Following this weeks rally the pound edged lower on Thursday as investors booked profits and assessed the continued uncertainty about when Britain will exit the European Union and on what terms.

Sterling has surged to multi-month highs this week after Prime Minister Theresa May said lawmakers would get the chance to vote on a delay to Brexit if they choose not to back her Brexit withdrawal agreement. Sterling touched its highest since September, $1.3351 versus the dollar, on Wednesday and a 21-month high of 85.295 pence per euro. It is up more than 4 percent against both currencies so far in 2019.

The opposition Labour party said this week it would support a new referendum on Brexit after parliament defeated its alternative plan for leaving the EU.

Many banks have lowered their forecasts for a no-deal Brexit this week but there remains a high degree of uncertainty, with options ranging from May’s deal being passed, a delay to Brexit or even a second referendum.

On Thursday, the British currency slipped 0.2 percent to $1.3286 by 1535 GMT. The losses were of a similar magnitude versus the euro, with sterling 0.2 percent lower at 1.1683.

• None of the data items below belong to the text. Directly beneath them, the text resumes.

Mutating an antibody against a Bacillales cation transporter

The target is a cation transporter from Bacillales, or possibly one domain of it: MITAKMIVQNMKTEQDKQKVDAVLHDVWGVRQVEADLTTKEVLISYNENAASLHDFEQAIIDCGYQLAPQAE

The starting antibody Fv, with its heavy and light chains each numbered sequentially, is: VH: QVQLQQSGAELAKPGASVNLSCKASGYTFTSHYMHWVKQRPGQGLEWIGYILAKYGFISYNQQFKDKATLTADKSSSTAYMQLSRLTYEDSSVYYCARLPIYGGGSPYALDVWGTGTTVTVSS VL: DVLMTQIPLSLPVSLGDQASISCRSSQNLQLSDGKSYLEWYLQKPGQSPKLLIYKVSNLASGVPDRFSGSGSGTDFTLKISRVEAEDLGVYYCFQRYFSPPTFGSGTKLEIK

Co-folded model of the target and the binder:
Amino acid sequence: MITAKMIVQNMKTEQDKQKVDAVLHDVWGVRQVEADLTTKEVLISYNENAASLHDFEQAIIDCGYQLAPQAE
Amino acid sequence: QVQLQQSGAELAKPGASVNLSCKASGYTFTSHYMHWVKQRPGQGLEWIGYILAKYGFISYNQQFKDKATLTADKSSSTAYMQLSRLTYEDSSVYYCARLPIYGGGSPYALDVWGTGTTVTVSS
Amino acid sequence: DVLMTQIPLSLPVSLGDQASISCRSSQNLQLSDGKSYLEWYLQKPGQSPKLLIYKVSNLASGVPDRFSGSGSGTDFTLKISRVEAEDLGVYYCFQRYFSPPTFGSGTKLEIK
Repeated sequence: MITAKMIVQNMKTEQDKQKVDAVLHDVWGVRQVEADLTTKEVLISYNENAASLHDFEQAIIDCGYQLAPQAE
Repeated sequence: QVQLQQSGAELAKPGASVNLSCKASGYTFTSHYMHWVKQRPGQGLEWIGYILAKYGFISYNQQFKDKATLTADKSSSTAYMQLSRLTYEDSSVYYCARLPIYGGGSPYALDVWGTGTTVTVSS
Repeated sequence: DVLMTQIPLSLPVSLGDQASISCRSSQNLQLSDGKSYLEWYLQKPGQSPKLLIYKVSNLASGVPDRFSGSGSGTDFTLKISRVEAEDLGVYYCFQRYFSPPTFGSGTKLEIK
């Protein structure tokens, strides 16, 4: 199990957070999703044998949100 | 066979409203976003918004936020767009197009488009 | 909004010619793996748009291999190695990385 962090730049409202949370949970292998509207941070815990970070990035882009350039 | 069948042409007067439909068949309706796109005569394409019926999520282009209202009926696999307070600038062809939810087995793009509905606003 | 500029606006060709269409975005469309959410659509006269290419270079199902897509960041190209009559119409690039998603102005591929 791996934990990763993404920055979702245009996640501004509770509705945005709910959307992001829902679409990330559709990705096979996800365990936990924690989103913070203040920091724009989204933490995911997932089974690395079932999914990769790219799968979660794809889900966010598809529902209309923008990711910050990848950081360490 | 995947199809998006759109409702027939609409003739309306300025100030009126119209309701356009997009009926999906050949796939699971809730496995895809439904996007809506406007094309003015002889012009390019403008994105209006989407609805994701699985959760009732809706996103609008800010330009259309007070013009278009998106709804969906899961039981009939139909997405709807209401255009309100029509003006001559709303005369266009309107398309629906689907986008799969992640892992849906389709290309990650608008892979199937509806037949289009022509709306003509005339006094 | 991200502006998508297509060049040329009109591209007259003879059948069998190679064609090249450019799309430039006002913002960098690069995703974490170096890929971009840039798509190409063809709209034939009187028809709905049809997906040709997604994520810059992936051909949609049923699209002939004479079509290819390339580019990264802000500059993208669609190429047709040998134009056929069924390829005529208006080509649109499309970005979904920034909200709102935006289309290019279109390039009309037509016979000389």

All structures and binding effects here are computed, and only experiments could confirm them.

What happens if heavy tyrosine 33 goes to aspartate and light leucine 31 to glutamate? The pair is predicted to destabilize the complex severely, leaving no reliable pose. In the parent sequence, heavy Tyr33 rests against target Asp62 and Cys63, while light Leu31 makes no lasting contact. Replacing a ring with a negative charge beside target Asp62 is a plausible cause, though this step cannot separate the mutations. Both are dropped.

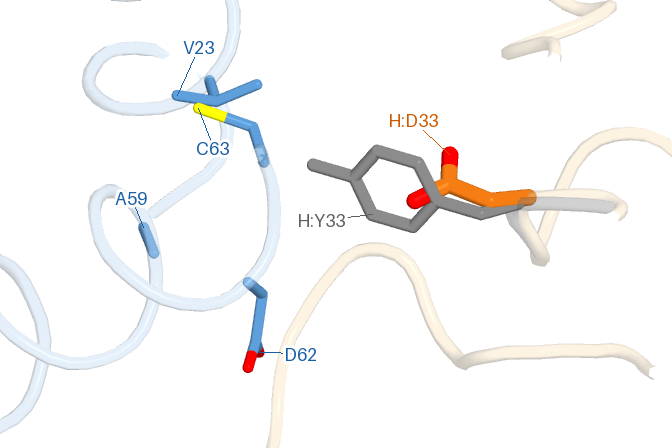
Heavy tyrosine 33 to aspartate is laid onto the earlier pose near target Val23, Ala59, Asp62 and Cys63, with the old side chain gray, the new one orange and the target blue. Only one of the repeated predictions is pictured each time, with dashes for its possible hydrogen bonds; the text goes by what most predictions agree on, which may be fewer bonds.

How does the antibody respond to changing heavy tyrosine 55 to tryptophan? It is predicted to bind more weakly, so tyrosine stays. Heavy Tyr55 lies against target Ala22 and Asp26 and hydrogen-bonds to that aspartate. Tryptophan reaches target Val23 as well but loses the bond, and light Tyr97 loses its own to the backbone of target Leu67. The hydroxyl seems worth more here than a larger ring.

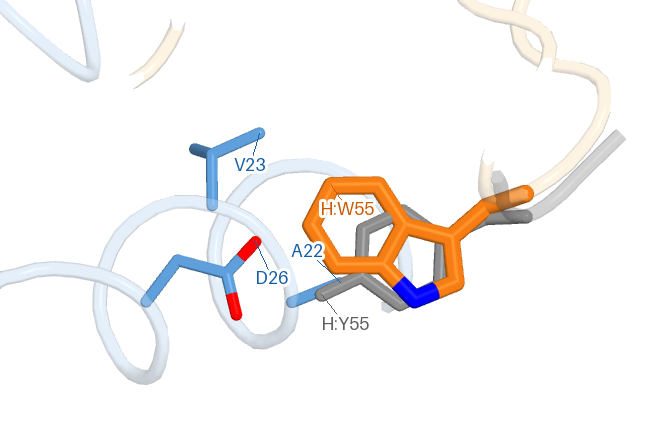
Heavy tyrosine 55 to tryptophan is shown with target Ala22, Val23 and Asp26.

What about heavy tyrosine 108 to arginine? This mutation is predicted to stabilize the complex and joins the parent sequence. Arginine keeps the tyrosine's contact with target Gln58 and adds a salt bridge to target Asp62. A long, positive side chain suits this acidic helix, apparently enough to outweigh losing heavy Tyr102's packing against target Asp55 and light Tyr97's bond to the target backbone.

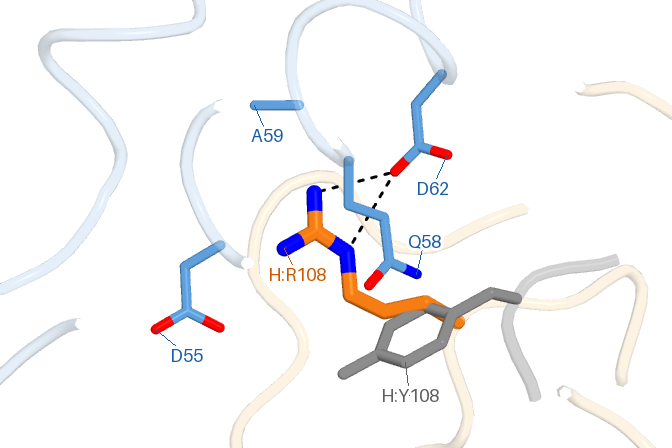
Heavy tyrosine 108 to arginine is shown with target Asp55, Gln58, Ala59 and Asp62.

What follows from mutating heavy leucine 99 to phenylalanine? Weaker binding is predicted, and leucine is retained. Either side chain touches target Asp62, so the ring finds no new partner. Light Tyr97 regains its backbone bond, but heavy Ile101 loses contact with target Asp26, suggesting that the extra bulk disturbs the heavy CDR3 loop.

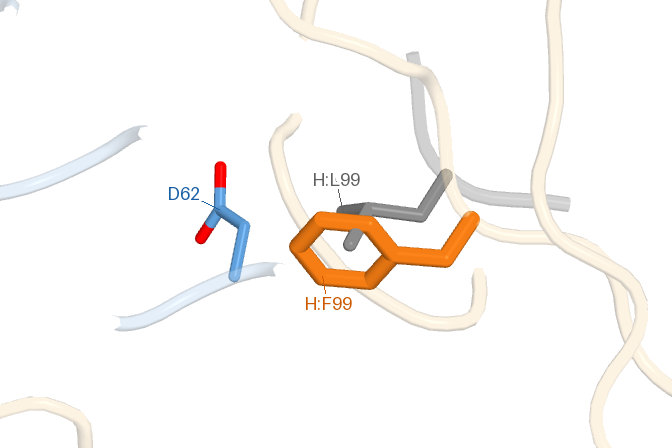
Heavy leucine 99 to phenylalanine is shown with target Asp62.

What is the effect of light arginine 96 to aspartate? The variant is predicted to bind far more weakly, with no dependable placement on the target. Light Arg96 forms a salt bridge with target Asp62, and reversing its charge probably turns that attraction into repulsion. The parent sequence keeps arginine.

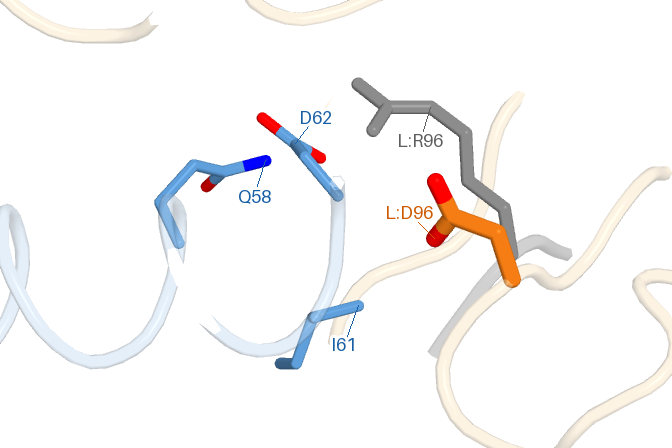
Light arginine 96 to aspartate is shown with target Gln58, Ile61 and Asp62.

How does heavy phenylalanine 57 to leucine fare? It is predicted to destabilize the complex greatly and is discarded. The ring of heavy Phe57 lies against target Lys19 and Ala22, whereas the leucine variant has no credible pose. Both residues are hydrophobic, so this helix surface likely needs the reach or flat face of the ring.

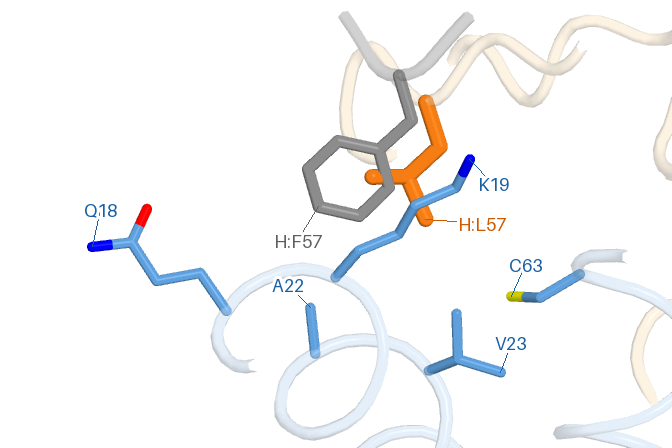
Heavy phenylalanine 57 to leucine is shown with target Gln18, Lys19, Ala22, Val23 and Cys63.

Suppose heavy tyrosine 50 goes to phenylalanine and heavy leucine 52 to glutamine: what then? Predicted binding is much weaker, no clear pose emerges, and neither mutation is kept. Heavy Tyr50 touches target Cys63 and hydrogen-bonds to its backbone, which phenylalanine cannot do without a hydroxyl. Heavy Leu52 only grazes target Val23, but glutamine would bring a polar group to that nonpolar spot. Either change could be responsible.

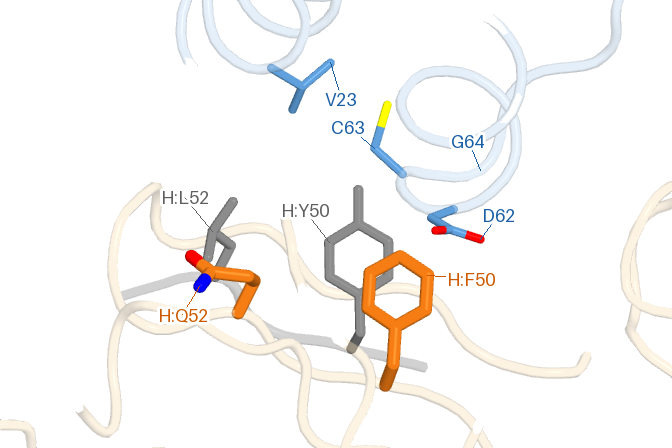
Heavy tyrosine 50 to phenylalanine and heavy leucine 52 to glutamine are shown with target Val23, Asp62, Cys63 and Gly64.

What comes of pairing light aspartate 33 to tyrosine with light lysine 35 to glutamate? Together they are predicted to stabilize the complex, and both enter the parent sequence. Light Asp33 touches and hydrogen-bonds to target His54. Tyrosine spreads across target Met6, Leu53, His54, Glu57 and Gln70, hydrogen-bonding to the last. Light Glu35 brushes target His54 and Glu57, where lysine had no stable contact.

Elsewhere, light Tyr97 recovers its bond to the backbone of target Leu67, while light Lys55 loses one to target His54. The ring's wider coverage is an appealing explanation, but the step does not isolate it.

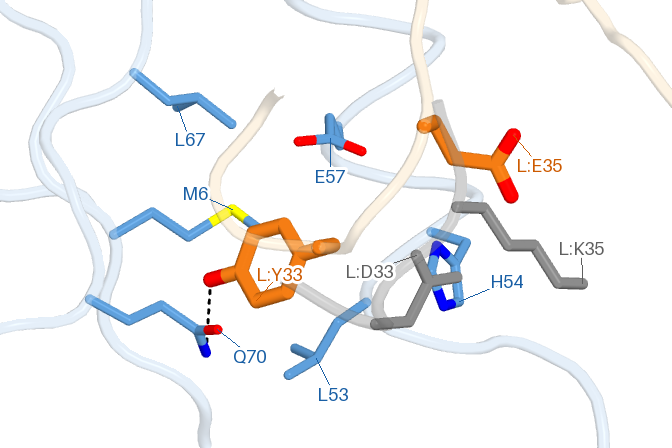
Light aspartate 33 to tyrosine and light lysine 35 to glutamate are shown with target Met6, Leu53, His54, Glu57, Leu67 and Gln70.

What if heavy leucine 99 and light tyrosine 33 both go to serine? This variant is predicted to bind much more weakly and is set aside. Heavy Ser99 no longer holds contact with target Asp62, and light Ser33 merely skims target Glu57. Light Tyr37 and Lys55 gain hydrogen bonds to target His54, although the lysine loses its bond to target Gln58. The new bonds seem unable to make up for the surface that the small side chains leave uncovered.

Investors have rushed to adjust their positions as the risks of a no-deal Brexit look less worrying, pushing sterling higher.

Germany faces the risk of steep U.S. tariffs on cars and a no-deal Brexit, a double whammy which could bring a golden decade of growth in Europe’s powerhouse economy to an end.

A stagnating German economy or even a recession would hold back the euro zone as a whole and cast uncertainty over the European Central Bank’s planned exit from its loose monetary policy.

The Berlin government is already facing a budget shortfall of up to 25 billion euros (21.5 billion pounds) by 2023 as the economic slowdown means tax revenues will come in below previous estimates, according to a finance ministry document.

Nonetheless, faced with the threat of a recession, Finance Minister Olaf Scholz is prepared to bend Germany’s strict debt rules.

Germany, which barely avoided a recession last year, is especially vulnerable to both the risks of U.S. tariffs of up to 25 percent on cars and Britain sliding out of the EU on March 29 without a deal to govern future trade relations with the bloc.